7. The bispecific antibody for use in treating hemophilia a with or without inhibitor according to any one of the preceding claims, wherein the composition comprises about 150mM L-arginine hydrochloride or L-arginine, about 20mM L-histidine, and a surfactant, such as polysorbate 20 or polysorbate 80, at a ph of about 6.3.

8. The bispecific antibody for use in treating hemophilia a with or without inhibitor according to any one of the preceding claims, wherein the composition comprises about 150mM L-arginine hydrochloride or L-arginine, about 20mM L-histidine, and about 0.02w/v% polysorbate 20 or polysorbate 80, ph about 6.3.

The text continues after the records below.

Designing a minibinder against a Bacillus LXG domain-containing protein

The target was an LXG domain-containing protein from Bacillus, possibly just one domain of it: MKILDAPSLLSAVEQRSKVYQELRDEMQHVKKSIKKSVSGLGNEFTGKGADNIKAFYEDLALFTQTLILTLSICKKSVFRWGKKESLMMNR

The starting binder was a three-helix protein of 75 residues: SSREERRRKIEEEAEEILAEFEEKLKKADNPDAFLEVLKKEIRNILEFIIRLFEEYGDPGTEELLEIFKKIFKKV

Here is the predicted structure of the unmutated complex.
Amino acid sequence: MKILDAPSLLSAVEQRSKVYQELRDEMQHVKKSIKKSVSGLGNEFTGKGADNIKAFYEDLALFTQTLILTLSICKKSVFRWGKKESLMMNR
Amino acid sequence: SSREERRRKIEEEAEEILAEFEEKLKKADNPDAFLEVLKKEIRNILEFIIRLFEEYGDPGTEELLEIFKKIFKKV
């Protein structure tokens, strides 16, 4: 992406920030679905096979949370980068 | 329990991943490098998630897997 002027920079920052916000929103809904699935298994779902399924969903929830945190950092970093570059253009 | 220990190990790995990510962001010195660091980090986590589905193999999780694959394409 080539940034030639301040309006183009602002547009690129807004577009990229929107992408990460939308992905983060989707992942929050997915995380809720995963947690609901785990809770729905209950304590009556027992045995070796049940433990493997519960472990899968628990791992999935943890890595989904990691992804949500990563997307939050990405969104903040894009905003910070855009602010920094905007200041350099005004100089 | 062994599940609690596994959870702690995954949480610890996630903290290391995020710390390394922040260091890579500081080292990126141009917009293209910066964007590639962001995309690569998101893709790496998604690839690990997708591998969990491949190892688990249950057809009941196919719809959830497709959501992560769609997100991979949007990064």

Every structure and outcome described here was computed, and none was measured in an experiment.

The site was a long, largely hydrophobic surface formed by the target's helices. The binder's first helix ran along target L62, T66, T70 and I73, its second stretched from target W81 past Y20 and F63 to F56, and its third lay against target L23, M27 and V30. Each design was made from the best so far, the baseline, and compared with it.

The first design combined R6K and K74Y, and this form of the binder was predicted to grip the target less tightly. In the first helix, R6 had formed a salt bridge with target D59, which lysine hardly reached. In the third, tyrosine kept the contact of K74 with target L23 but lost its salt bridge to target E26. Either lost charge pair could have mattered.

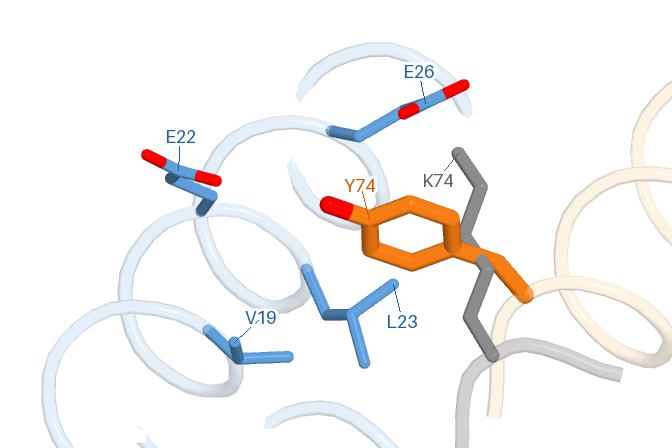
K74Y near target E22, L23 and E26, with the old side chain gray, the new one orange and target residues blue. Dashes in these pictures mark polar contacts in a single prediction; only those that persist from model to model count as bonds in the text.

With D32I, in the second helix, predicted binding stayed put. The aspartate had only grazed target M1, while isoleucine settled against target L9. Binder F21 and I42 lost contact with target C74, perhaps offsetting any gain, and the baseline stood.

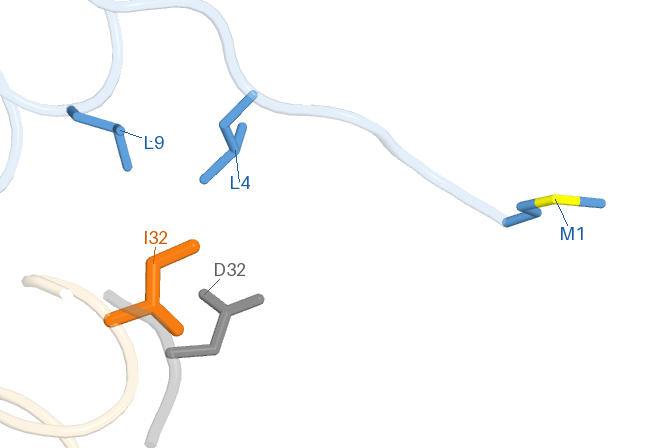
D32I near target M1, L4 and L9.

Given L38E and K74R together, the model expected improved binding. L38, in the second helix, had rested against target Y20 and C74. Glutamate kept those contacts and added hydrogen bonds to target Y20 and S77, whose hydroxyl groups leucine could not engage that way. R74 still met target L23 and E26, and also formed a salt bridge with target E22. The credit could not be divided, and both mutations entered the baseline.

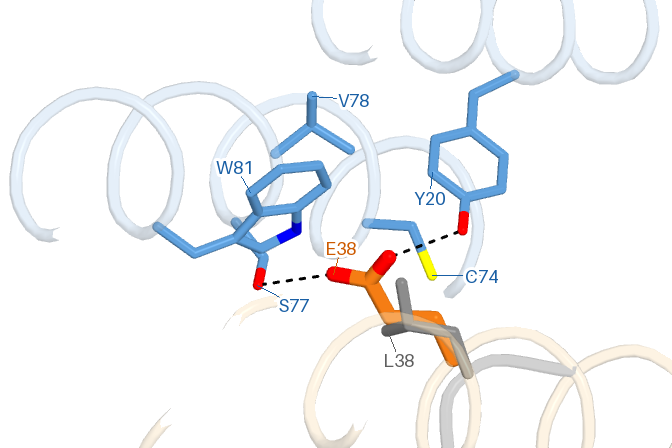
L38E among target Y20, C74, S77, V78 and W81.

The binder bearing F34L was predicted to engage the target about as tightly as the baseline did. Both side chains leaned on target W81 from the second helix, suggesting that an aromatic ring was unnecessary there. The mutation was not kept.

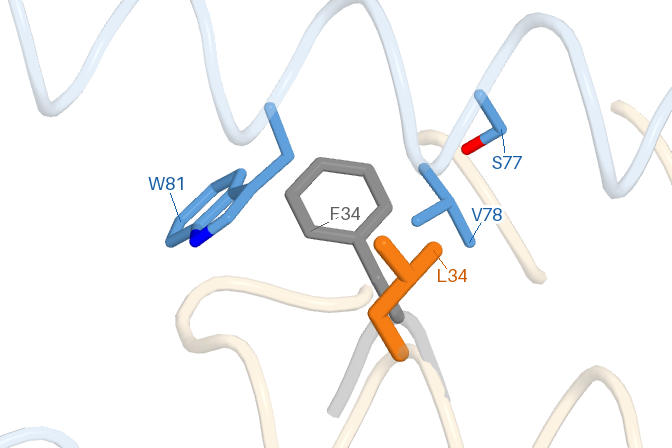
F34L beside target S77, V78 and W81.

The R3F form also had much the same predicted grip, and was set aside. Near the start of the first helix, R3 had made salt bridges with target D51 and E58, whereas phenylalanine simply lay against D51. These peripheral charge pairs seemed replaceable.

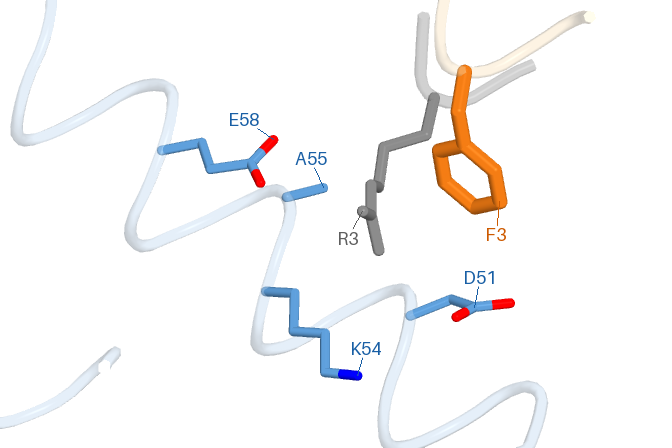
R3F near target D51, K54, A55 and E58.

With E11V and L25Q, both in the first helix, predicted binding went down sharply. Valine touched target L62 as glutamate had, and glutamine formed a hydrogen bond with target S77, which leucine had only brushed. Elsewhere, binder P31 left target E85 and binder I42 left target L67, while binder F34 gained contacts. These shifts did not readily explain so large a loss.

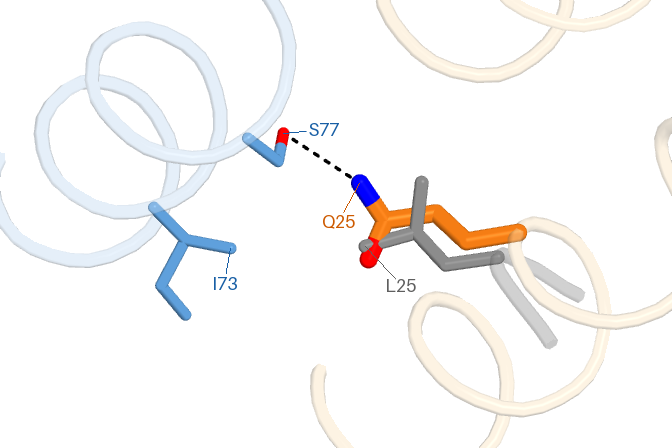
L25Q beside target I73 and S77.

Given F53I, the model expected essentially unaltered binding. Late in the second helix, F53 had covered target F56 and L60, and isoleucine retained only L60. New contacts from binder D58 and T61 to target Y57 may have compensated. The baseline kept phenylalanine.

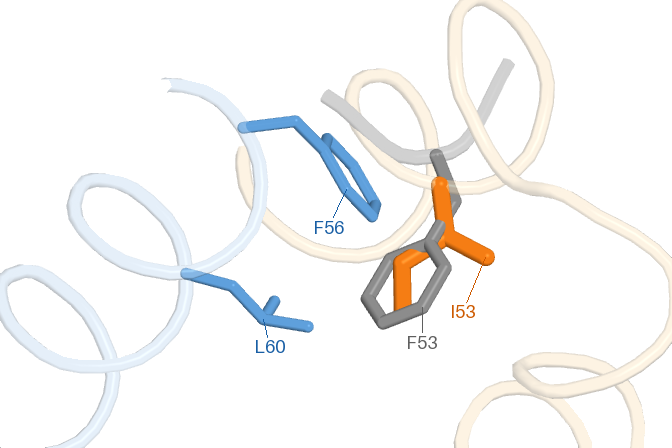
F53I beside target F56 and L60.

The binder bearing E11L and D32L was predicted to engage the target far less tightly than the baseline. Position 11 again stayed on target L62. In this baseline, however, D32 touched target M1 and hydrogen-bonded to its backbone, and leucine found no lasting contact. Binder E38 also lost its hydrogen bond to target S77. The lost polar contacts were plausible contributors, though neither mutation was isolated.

9. The bispecific antibody for use in treating hemophilia a with or without inhibitor according to any one of the preceding claims, wherein the composition comprises about 150mM L-arginine hydrochloride, about 20mM L-histidine, and about 0.02w/v% polysorbate 20, ph about 6.3.

10. The bispecific antibody for use in the treatment of hemophilia a with or without inhibitor according to any one of the preceding claims, wherein the composition comprises 150mM L-arginine hydrochloride, 20mM L-histidine and 0.02w/v% polysorbate 20, ph 6.3.

11. The bispecific antibody for use in treating hemophilia a with or without inhibitor according to any one of the preceding claims, wherein the composition comprises about 2mg/ml, about 5mg/ml, about 11.25mg/ml, about 25mg/ml or about 57.5mg/ml of the bispecific antibody.

12. The bispecific antibody for use in the treatment of hemophilia a with or without inhibitor according to any one of the preceding claims, wherein the treatment provides an annual bleeding rate of 0, 1,2, 3 or 4.

13. A pharmaceutical composition comprising bispecific antibody mAb1, about 150mM L-arginine hydrochloride, about 20mM L-histidine, about 0.02w/v% polysorbate 20, and a ph of about 6.3.

14. The pharmaceutical composition of claim 13, wherein the composition comprises about 2mg/mL to about 57.5mg/mL of bispecific antibody mAb1, about 150mM L-arginine hydrochloride, about 20mM L-histidine, about 0.02w/v% polysorbate 20, ph about 6.3.

15. A kit comprising a) a pharmaceutical composition comprising a bispecific antibody according to any one of claims 1-4; and b) instructions for once monthly subcutaneous administration of the pharmaceutical composition for use in the treatment of hemophilia a with or without inhibitor according to any of the preceding claims.